The Apology Project, a 1980 conceptual art project, was created by Allan Bridge who employed the pseudonym Mr. Apology. Bridge invited callers to "apologize their wrongs against people without jeopardizing themselves" and promoted the service by sticking up posters in the Tribeca area of New York.

== Concept ==
The line was based at Allan Bridge's Manhattan loft and used an answering machine to record confessions from anonymous callers. Over the 15 years that the line was in operation, more than 1,000 hours of confession were recorded, with callers confessing everything from infidelity, shop lifting, drug dealing to ritualistic murder. Some of the confessions were published in Bridge's magazine Apology.
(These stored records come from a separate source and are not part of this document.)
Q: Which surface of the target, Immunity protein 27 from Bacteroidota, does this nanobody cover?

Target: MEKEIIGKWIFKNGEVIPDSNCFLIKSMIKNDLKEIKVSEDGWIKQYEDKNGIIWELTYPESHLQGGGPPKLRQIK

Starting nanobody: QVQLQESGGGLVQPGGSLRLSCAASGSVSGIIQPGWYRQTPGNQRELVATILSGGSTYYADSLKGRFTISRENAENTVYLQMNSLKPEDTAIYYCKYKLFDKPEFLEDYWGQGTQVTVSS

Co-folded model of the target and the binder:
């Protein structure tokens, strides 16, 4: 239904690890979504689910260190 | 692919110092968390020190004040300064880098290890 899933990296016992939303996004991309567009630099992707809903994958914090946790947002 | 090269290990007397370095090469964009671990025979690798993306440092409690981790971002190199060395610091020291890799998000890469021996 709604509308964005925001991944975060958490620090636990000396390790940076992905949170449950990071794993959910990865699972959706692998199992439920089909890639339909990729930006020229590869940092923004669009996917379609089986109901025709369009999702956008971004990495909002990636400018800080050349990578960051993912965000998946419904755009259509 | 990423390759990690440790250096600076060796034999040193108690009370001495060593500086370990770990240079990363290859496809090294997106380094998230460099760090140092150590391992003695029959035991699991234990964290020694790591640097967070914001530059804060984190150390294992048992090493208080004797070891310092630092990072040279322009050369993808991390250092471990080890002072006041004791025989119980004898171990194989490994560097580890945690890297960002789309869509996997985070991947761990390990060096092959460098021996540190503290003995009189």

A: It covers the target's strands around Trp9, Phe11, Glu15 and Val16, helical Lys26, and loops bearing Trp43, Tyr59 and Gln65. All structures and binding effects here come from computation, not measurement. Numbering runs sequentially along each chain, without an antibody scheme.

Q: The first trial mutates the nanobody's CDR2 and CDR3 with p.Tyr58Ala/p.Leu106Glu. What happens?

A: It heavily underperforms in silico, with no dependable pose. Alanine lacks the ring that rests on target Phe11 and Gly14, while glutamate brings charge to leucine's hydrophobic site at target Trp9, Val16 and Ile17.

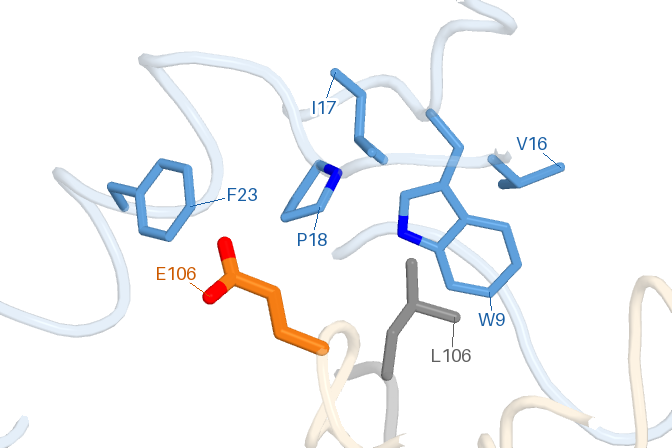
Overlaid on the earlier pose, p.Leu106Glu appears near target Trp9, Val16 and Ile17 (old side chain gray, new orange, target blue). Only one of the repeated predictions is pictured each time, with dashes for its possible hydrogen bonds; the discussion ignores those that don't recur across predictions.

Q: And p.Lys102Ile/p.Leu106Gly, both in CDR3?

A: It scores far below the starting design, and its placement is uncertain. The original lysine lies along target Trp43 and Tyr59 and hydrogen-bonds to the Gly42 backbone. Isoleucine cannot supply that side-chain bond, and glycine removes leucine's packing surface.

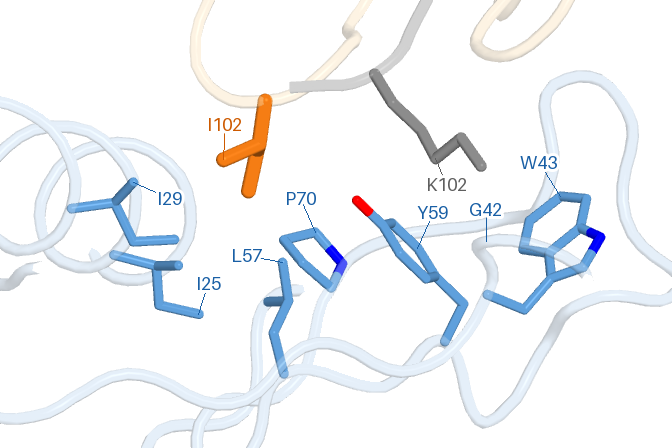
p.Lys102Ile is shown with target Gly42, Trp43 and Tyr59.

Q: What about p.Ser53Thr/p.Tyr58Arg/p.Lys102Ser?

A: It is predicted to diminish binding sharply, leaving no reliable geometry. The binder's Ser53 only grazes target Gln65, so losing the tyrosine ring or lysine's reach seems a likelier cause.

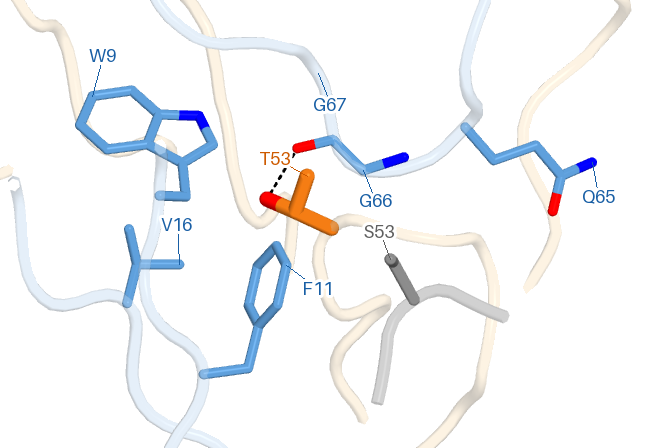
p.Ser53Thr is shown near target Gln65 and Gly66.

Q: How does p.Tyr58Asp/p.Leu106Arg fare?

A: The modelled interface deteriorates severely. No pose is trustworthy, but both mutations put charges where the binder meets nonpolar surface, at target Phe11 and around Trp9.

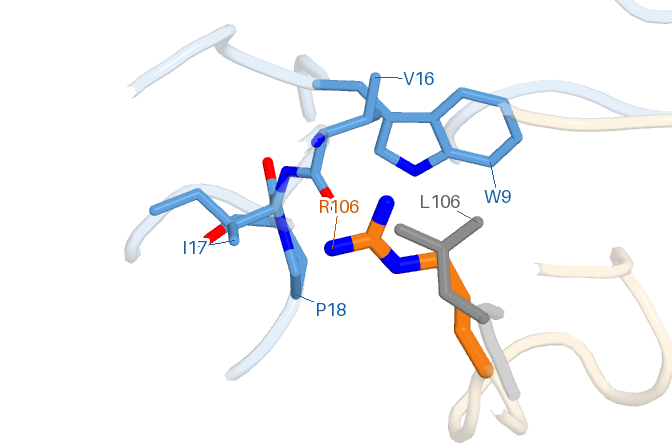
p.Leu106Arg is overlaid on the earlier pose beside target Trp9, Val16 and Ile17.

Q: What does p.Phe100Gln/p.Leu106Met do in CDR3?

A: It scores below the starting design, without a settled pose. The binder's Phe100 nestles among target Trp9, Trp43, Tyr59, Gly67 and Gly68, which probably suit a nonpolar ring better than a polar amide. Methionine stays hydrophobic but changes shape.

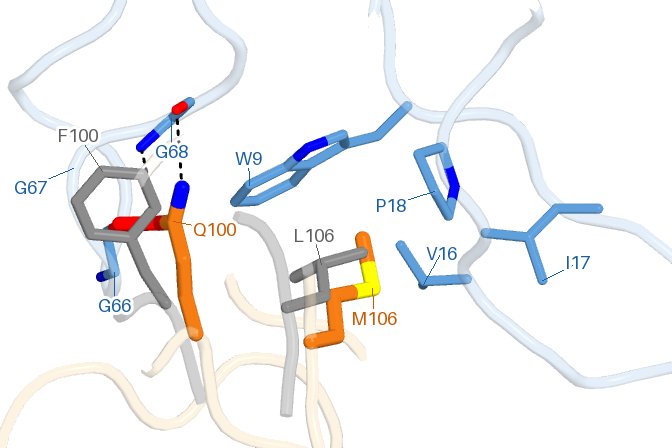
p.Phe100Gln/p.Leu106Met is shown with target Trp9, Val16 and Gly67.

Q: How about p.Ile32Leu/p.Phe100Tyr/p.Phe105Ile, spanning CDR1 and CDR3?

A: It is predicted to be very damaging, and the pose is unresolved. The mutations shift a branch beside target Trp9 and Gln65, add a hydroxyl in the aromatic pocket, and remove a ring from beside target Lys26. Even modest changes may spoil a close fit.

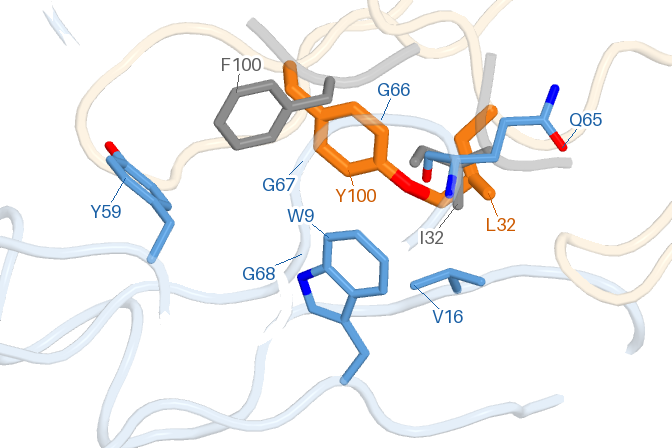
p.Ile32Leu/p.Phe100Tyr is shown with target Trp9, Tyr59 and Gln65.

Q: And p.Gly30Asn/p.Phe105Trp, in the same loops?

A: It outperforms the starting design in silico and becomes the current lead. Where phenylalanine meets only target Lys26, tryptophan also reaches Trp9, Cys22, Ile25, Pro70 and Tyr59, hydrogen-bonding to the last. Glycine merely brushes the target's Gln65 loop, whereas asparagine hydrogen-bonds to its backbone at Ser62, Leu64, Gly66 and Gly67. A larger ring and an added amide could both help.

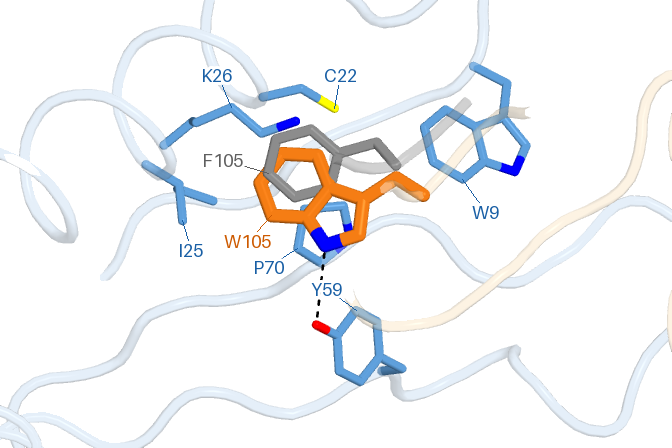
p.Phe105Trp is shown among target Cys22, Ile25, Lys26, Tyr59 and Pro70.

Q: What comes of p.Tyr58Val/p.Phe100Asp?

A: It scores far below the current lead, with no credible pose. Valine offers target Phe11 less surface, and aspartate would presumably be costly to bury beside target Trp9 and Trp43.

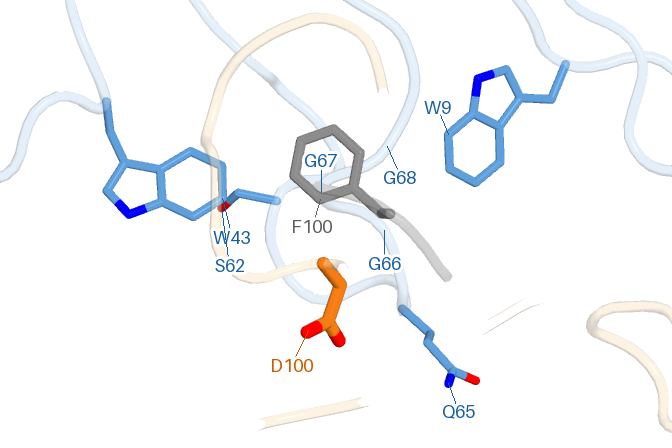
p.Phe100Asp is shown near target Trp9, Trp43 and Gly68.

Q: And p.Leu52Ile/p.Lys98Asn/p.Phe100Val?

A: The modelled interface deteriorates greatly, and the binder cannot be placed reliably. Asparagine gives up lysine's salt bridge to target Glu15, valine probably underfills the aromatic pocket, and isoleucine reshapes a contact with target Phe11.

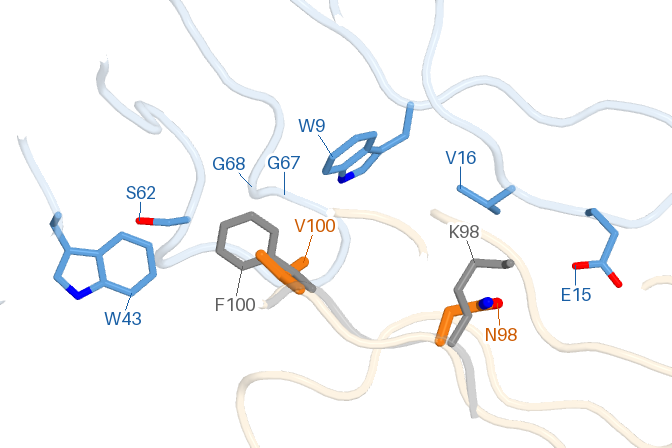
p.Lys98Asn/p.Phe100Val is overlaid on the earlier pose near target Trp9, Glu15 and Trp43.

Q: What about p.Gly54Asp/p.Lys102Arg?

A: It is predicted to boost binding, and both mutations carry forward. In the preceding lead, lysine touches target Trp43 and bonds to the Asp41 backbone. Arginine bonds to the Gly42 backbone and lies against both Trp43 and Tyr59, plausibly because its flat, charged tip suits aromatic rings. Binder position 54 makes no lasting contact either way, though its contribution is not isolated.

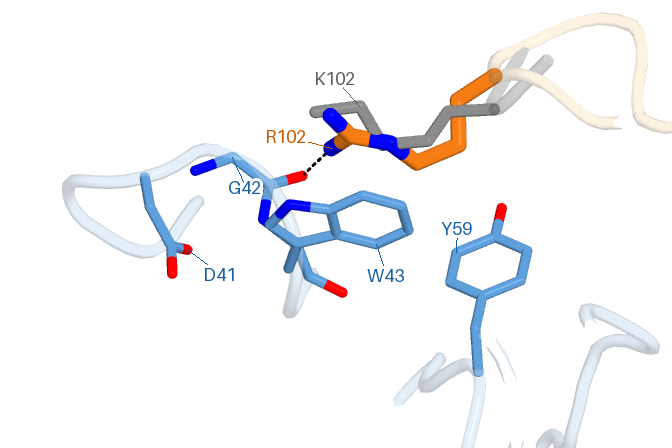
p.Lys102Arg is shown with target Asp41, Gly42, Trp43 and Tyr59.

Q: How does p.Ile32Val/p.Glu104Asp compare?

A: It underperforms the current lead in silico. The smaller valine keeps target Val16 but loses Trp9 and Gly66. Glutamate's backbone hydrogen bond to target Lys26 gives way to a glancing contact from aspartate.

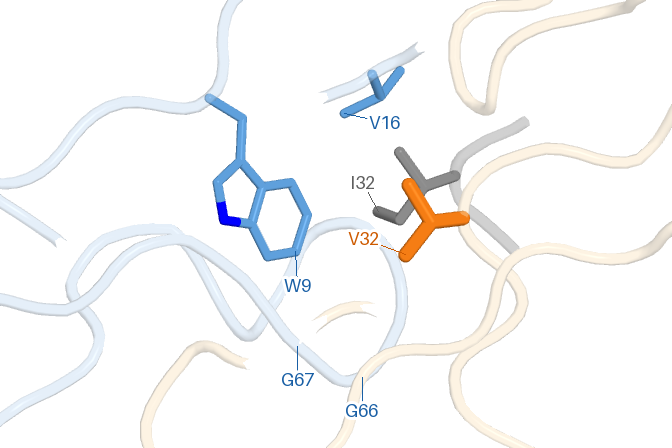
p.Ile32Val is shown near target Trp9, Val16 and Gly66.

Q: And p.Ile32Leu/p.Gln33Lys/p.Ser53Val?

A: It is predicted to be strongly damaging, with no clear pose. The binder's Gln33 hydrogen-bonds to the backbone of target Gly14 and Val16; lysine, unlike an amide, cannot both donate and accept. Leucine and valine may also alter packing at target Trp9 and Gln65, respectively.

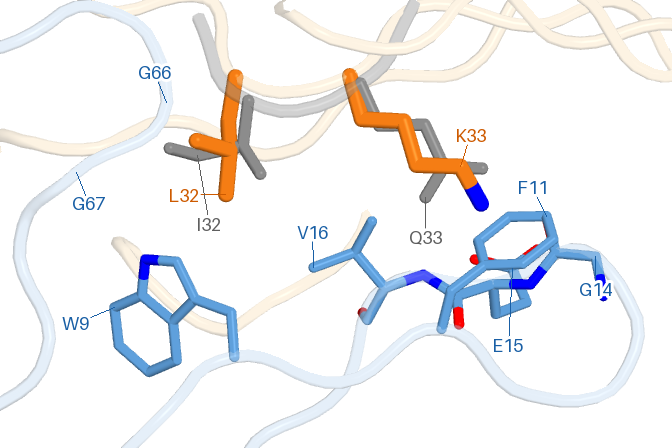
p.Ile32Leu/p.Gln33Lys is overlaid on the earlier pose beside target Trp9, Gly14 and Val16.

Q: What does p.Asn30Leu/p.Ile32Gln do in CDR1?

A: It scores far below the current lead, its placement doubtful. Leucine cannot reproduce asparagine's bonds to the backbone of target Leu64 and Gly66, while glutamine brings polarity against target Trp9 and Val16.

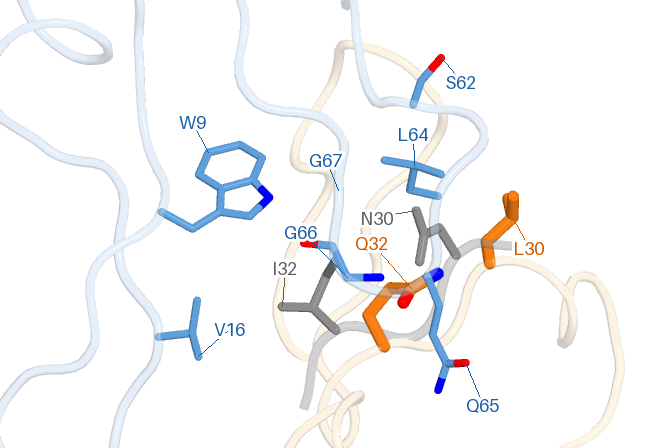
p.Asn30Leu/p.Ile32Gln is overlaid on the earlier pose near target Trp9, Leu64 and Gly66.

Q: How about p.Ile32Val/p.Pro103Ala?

The project came to an abrupt end in 1995 when Bridge was struck and killed by a jet skier while diving in the heavily trafficked Shinnecock Inlet on Long Island. The incident was witnessed by two people on the shoreline, however the culprit was never found.

== Legacy ==
In 2019, Mark Thomas of The Payphone Project acquired the former telephone number for the Apology Line, 212-255-2748, where it is now the official phone number. The calls are routed to the Payphone Radio stream.

== Media ==

=== Mr. Apology (novel) ===
Bridge sold the rights for the idea, inspiring the novel. Mr. Apology by Campbell Black, which was published by Ballantine Books in 1984. This was and this was adapted by screenwriter for the HBO thriller, Apology (1986).

=== Apology (film) ===
Screenwriter Mark Medoff used the original concept and the novel Mr. Apology to create a film version for HBO called Apology. The film starred Lesley Ann Warren, Peter Weller and John Glover. It won the Audience Award at the 1987 Cognac Festival du Film Policier, and that same year it won a CableACE Award for Maurice Jarre's music score.

In the Apology Line podcast, his wife Marissa Bridge recalled how Bridge took very little interest in the movie project and used it as a means to make money to keep the project going and received considerable criticism from listeners for "selling out".

=== The Apology Line (podcast) ===
Bridge's widow, artist Marissa Bridge, turned her perspective of the Apology Project into a podcast, which was first aired in January 2021. She hosted the six-episode series on podcast platform Wondery including:
- Episode 1 – Introducing: The Apology Line
- Episode 2 – Who's Sorry Now?
- Episode 3 – Going Public
- Episode 4 – Your Dungeon or Mine?
- Episode 5 – To Catch a Serial Killer
- Episode 6 – Mrs. Apology
- Episode 7 – Strawberry Fields Forever
- Episode 8 – And The Calls Live On
- Episode 9 – What To Listen to Next: Against the Odds

=== Apology (play) ===
Apology, a new theatrical piece based on the life and work of Allan Bridge, is being developed by Greg Pierotti, co-writer of The Laramie Project.